PROBLEM REQUIREMENTS: Go through the entries below and copy each line that holds the word "salt".

++++

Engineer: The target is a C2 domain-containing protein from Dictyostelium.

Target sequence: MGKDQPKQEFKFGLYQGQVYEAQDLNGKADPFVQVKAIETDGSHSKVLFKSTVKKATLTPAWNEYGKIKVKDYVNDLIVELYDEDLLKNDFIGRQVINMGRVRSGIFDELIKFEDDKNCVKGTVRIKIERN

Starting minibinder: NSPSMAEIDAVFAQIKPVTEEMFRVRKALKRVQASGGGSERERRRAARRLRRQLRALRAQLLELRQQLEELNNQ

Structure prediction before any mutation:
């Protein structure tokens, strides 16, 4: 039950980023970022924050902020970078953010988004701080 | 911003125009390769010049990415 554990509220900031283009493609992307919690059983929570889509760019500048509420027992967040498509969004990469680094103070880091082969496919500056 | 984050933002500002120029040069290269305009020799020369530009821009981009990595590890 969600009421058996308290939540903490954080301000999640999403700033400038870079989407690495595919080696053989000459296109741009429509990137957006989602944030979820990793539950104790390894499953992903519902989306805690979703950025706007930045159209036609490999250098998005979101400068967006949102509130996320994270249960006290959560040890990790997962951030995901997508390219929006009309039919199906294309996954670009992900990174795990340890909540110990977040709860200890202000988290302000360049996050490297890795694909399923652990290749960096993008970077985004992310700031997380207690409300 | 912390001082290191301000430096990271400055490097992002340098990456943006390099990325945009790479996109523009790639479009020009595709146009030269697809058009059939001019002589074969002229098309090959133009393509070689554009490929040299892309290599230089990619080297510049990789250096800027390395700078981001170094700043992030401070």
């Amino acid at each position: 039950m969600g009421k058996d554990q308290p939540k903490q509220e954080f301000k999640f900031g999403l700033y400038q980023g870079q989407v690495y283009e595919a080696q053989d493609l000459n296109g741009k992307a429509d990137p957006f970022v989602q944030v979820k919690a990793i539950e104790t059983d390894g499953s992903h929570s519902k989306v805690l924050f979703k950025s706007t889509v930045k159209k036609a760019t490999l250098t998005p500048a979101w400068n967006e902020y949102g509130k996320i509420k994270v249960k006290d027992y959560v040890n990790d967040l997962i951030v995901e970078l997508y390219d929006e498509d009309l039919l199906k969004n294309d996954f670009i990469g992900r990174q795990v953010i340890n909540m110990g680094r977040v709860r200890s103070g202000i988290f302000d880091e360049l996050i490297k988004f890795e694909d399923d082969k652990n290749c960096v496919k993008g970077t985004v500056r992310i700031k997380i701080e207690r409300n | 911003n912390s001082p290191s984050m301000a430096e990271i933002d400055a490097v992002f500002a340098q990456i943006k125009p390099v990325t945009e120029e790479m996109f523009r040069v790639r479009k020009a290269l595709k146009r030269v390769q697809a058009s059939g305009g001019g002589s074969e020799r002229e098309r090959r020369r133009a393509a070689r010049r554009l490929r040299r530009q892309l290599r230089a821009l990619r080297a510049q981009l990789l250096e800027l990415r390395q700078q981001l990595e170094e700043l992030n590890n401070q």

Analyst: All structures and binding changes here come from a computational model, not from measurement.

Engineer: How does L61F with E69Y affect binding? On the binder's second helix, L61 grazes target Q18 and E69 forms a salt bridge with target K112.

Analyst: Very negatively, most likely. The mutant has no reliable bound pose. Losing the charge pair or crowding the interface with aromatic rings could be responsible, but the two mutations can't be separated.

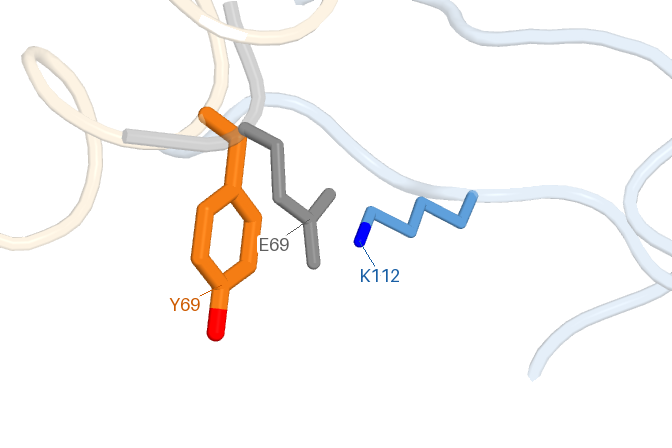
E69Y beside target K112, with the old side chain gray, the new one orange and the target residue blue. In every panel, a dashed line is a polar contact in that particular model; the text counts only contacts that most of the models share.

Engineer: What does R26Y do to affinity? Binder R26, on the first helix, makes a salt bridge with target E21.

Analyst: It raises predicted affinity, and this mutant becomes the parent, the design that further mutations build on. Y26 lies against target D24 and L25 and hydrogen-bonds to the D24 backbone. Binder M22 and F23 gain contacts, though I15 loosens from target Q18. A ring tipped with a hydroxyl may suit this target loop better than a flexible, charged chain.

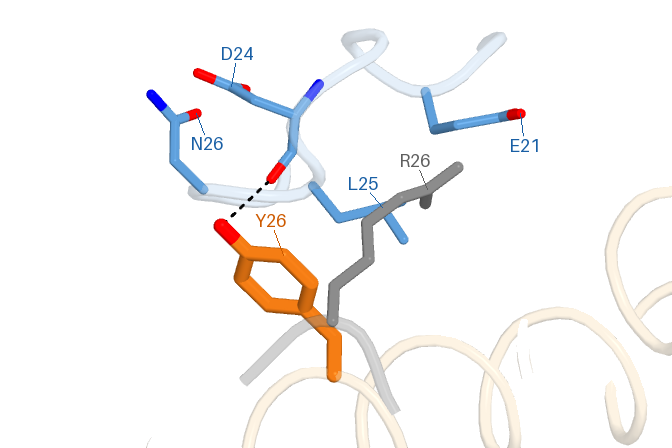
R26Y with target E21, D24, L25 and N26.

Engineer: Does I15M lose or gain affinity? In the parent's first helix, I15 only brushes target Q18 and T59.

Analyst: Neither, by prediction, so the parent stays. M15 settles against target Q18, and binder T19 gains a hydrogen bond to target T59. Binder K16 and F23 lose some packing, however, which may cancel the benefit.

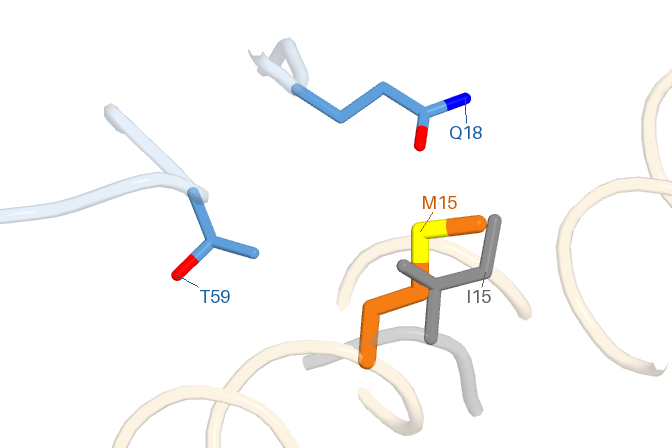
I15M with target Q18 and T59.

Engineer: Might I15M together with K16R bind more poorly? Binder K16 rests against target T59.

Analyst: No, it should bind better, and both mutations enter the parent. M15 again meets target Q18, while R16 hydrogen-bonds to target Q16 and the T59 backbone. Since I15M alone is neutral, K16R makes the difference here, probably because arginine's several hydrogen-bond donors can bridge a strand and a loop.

++++

RESULT:
Engineer: How does L61F with E69Y affect binding? On the binder's second helix, L61 grazes target Q18 and E69 forms a salt bridge with target K112.
Engineer: What does R26Y do to affinity? Binder R26, on the first helix, makes a salt bridge with target E21.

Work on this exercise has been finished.